What you give back from the listing below should be an exact copy of the lines from the one with "## Step 8: Ala20 to Glu and Glu39 to Asp" down to the one with "Ile24 to Val and Val53 to Phe fell", and it should contain no pictures.

**Provided data:**
────────────────────────────────────────

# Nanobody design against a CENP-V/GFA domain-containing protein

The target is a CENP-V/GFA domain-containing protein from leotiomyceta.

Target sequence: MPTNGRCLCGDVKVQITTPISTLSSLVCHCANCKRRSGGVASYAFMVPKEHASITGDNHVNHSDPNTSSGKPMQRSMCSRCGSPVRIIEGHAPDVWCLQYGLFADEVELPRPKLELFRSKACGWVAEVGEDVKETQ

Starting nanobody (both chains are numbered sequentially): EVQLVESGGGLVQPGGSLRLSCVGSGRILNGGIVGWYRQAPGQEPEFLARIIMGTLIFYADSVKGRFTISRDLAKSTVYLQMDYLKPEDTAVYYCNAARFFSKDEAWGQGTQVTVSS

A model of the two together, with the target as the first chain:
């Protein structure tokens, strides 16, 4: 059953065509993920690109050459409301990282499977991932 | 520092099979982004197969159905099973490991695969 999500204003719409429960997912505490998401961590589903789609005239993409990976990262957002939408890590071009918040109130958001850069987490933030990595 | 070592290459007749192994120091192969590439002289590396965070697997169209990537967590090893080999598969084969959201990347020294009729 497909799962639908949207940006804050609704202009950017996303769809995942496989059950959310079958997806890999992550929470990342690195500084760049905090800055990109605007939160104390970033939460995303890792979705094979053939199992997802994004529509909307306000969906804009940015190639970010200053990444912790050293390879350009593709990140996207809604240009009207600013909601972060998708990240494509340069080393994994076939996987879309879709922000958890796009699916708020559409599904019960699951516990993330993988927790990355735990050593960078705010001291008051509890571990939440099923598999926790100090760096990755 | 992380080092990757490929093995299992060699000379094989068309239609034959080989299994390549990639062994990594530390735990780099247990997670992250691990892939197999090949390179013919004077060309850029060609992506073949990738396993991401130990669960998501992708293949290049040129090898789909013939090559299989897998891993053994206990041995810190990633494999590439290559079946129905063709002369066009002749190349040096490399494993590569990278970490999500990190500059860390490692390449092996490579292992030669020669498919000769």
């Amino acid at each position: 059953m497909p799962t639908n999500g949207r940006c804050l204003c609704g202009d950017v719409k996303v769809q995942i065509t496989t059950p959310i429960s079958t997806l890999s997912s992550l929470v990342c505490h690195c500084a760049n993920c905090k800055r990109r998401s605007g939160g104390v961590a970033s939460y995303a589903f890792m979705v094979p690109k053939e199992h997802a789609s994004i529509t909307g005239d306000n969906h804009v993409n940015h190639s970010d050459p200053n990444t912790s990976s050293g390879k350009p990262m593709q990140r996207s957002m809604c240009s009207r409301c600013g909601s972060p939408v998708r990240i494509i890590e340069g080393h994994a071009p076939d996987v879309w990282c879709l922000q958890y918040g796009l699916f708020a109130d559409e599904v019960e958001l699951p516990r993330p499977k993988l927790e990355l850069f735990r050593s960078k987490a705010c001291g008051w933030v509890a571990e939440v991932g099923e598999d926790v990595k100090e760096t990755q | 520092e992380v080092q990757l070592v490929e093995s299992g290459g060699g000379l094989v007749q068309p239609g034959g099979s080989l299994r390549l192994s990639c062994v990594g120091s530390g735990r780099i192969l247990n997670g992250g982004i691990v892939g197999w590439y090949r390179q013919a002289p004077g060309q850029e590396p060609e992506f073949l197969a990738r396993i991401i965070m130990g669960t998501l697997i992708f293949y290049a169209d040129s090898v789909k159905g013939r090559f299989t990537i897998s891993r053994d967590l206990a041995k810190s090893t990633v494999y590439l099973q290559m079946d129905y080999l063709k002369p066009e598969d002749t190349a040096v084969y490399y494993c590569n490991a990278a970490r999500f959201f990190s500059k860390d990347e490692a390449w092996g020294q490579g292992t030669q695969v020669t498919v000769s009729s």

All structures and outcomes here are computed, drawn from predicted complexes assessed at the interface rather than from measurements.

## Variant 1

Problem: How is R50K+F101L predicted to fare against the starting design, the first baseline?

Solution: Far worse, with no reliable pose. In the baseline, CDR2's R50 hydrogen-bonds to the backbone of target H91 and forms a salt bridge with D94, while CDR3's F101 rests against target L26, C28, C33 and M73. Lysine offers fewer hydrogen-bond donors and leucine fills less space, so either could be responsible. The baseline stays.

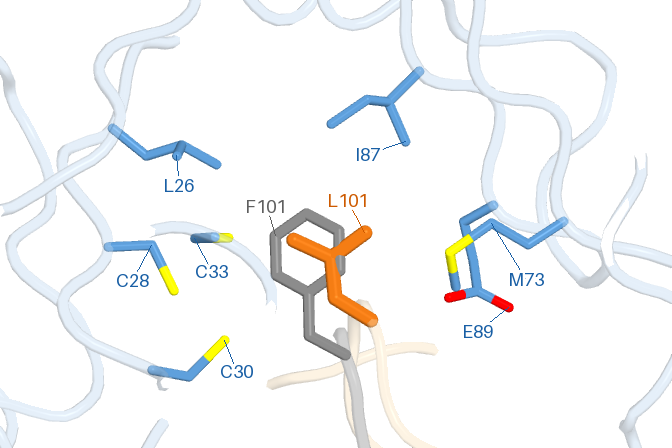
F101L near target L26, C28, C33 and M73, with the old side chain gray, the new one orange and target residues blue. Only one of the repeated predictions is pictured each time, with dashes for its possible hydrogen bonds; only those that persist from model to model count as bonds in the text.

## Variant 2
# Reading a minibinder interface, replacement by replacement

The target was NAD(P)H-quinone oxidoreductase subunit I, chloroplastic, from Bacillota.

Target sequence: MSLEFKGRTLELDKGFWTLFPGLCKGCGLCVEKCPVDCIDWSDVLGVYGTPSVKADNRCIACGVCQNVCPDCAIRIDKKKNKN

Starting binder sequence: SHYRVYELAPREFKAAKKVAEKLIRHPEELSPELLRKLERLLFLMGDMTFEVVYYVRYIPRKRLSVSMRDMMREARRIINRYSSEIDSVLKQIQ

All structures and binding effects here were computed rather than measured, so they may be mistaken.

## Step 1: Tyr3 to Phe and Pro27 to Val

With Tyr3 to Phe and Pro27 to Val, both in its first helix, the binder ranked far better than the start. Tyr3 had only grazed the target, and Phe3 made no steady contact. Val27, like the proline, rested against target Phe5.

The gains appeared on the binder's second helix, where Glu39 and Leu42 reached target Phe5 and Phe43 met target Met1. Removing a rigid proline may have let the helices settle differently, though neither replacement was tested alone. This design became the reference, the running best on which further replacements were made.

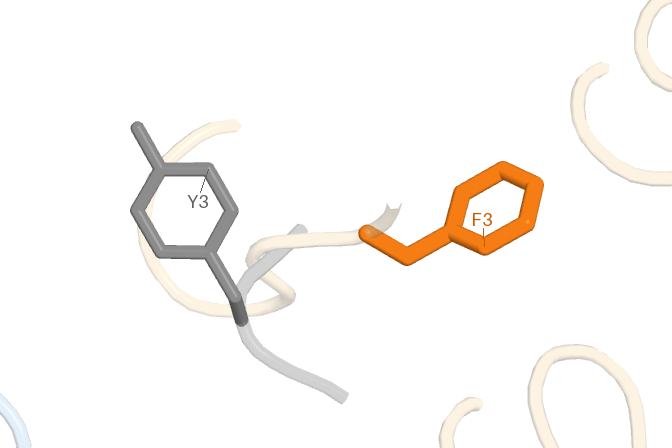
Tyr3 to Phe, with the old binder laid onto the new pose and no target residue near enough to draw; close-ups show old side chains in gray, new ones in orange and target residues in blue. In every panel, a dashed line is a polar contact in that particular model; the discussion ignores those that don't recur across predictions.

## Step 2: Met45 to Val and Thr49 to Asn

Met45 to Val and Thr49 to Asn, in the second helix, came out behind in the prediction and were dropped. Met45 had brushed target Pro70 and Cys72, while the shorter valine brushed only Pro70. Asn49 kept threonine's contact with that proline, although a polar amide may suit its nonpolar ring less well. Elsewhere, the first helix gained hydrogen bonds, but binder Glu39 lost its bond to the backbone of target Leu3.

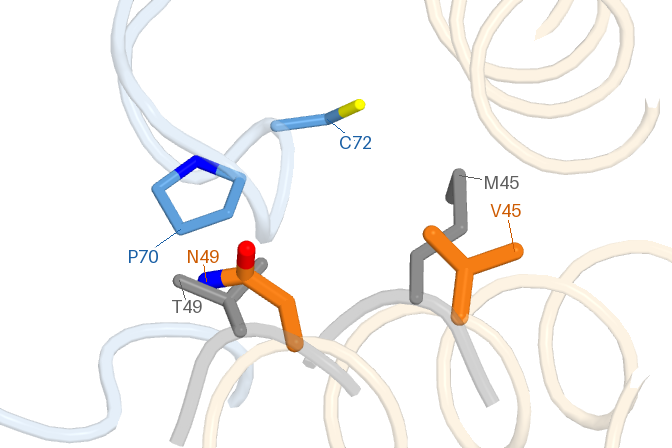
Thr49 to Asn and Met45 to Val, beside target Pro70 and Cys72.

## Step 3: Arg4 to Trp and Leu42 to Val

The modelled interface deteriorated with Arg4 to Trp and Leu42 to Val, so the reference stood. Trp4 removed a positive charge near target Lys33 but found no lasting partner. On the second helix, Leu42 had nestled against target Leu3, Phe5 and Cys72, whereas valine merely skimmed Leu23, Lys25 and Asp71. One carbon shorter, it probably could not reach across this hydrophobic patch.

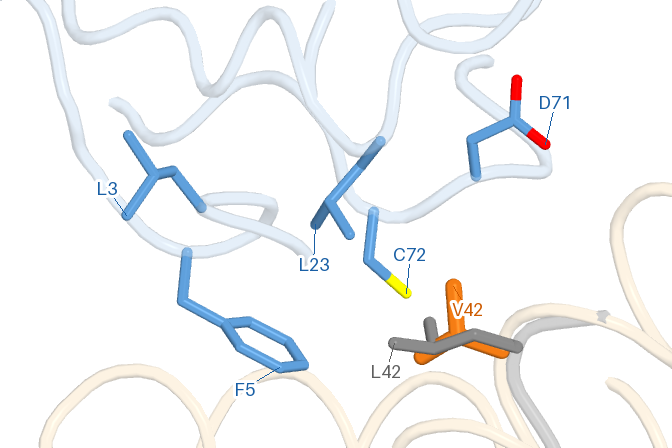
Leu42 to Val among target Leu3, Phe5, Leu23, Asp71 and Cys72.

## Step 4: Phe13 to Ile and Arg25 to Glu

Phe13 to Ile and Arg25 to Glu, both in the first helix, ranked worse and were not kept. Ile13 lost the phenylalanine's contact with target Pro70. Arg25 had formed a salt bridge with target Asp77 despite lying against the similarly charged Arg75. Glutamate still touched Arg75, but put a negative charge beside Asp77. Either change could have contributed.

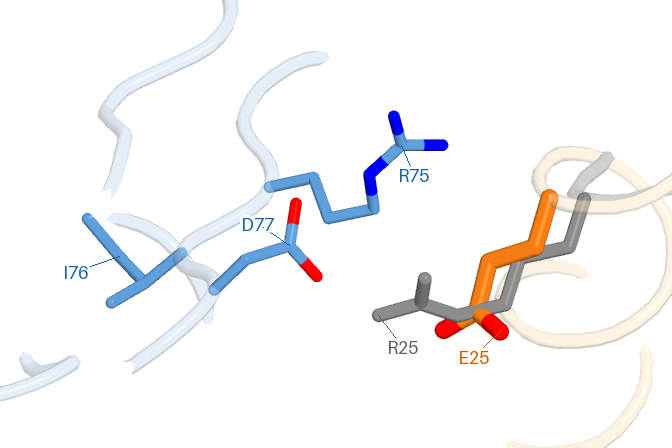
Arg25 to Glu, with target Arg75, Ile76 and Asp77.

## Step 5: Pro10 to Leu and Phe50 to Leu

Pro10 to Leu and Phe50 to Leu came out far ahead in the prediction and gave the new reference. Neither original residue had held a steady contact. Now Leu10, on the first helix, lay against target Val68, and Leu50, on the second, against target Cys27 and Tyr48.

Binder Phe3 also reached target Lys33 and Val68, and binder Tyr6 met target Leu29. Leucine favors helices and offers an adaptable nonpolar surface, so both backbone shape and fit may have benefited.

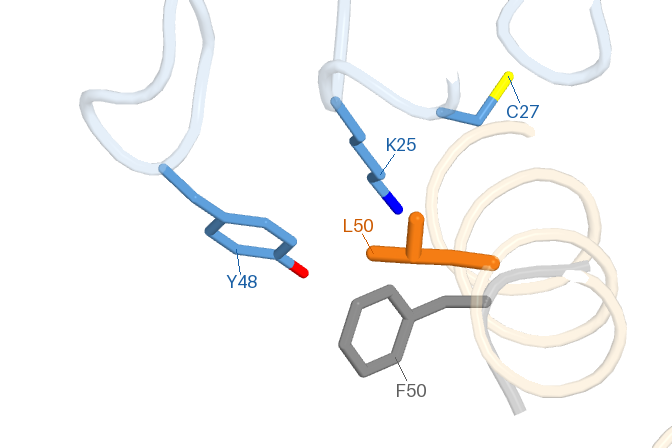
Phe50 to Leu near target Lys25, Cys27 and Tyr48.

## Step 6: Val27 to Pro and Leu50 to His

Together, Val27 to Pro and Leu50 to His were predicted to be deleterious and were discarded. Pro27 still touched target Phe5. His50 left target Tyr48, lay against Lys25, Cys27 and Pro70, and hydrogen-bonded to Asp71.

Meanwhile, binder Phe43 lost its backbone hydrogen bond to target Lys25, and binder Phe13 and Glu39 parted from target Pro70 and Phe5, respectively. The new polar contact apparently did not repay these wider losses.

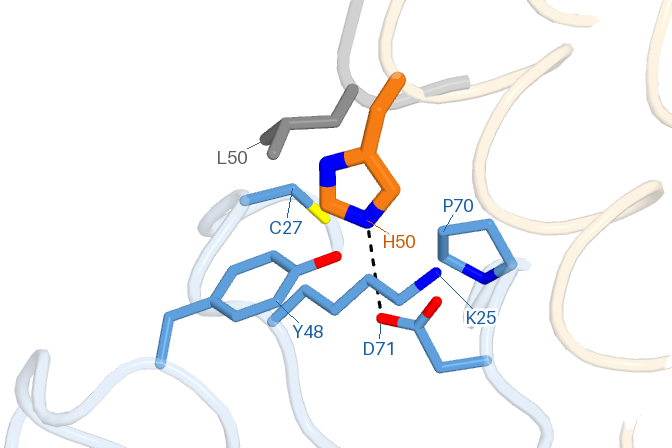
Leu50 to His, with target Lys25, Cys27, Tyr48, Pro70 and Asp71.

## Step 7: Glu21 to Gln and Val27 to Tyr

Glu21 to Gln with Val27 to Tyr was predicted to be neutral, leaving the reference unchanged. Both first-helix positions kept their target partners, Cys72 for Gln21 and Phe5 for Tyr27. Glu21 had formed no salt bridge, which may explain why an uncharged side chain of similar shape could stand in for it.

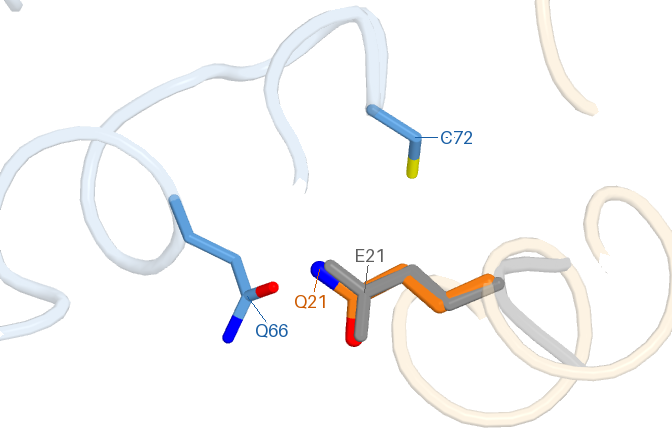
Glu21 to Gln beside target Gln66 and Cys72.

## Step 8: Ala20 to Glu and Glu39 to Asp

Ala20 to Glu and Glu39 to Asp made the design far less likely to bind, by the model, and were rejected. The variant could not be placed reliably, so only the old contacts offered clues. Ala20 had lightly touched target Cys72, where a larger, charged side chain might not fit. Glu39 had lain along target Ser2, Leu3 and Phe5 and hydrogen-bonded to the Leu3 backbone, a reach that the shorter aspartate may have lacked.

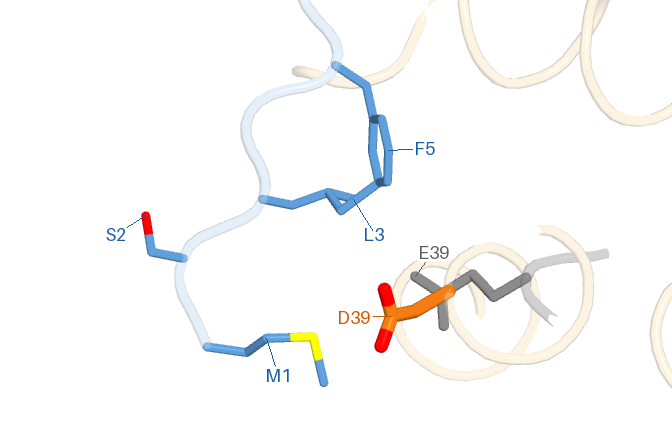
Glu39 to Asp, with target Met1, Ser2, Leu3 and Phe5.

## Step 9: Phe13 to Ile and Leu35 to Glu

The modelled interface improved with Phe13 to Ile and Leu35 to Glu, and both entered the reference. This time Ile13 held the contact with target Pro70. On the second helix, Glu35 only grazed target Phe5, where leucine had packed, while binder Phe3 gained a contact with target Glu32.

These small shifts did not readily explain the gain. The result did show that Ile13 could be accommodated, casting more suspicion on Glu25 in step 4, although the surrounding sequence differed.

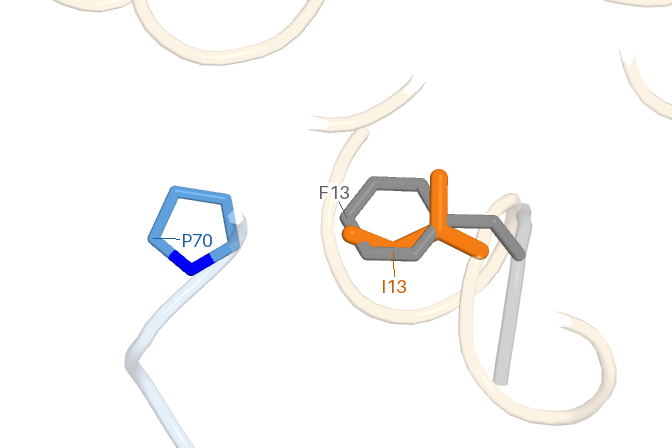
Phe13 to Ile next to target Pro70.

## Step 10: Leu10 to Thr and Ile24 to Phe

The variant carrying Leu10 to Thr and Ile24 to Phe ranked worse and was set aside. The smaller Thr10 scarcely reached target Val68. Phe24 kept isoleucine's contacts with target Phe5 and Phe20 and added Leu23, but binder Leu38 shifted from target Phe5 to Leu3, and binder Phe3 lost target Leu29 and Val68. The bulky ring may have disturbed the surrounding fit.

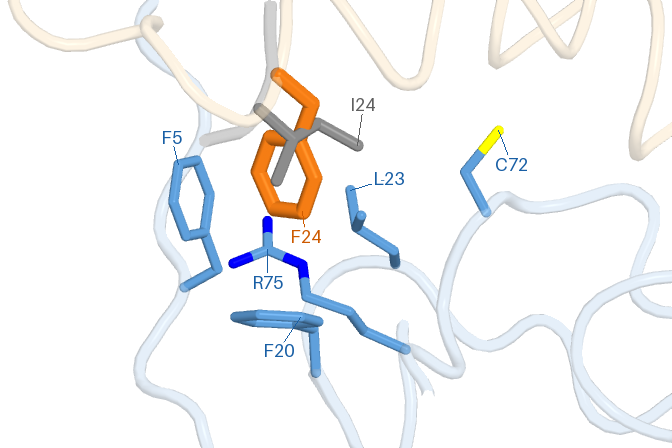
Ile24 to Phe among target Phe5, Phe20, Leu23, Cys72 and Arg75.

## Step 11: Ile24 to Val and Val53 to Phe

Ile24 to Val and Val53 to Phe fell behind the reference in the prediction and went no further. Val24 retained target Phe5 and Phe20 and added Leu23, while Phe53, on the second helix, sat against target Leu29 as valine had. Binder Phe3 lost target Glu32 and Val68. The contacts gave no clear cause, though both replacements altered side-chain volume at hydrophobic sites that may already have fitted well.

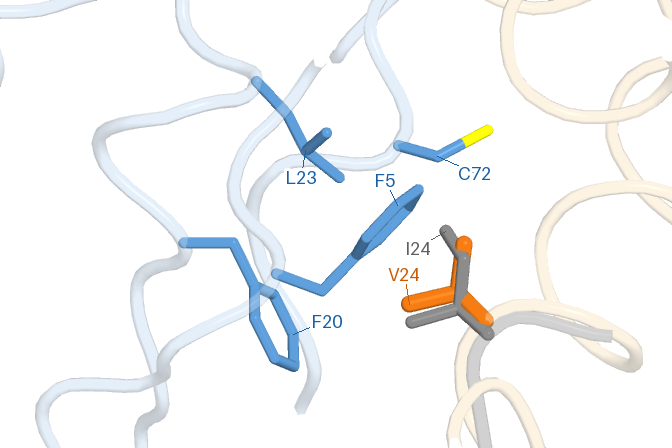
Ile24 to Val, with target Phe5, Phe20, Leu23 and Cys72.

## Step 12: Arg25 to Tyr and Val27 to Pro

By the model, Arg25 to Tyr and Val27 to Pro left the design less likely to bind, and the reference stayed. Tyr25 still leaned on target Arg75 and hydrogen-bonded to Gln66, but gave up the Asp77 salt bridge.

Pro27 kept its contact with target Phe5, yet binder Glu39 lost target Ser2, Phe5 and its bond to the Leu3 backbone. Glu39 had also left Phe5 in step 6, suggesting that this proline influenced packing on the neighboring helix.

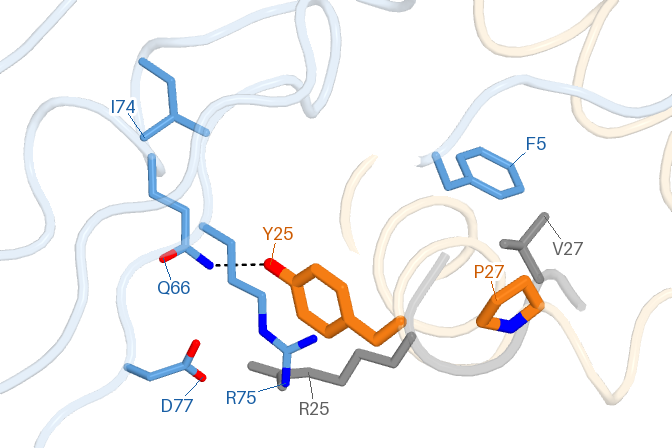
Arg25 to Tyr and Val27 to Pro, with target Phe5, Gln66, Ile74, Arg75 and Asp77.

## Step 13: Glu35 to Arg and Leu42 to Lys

────────────────────────────────────────

**Exercise response:**
## Step 8: Ala20 to Glu and Glu39 to Asp

Ala20 to Glu and Glu39 to Asp made the design far less likely to bind, by the model, and were rejected. The variant could not be placed reliably, so only the old contacts offered clues. Ala20 had lightly touched target Cys72, where a larger, charged side chain might not fit. Glu39 had lain along target Ser2, Leu3 and Phe5 and hydrogen-bonded to the Leu3 backbone, a reach that the shorter aspartate may have lacked.

Glu39 to Asp, with target Met1, Ser2, Leu3 and Phe5.

## Step 9: Phe13 to Ile and Leu35 to Glu

The modelled interface improved with Phe13 to Ile and Leu35 to Glu, and both entered the reference. This time Ile13 held the contact with target Pro70. On the second helix, Glu35 only grazed target Phe5, where leucine had packed, while binder Phe3 gained a contact with target Glu32.

These small shifts did not readily explain the gain. The result did show that Ile13 could be accommodated, casting more suspicion on Glu25 in step 4, although the surrounding sequence differed.

Phe13 to Ile next to target Pro70.

## Step 10: Leu10 to Thr and Ile24 to Phe

The variant carrying Leu10 to Thr and Ile24 to Phe ranked worse and was set aside. The smaller Thr10 scarcely reached target Val68. Phe24 kept isoleucine's contacts with target Phe5 and Phe20 and added Leu23, but binder Leu38 shifted from target Phe5 to Leu3, and binder Phe3 lost target Leu29 and Val68. The bulky ring may have disturbed the surrounding fit.

Ile24 to Phe among target Phe5, Phe20, Leu23, Cys72 and Arg75.

## Step 11: Ile24 to Val and Val53 to Phe

Ile24 to Val and Val53 to Phe fell behind the reference in the prediction and went no further. Val24 retained target Phe5 and Phe20 and added Leu23, while Phe53, on the second helix, sat against target Leu29 as valine had. Binder Phe3 lost target Glu32 and Val68. The contacts gave no clear cause, though both replacements altered side-chain volume at hydrophobic sites that may already have fitted well.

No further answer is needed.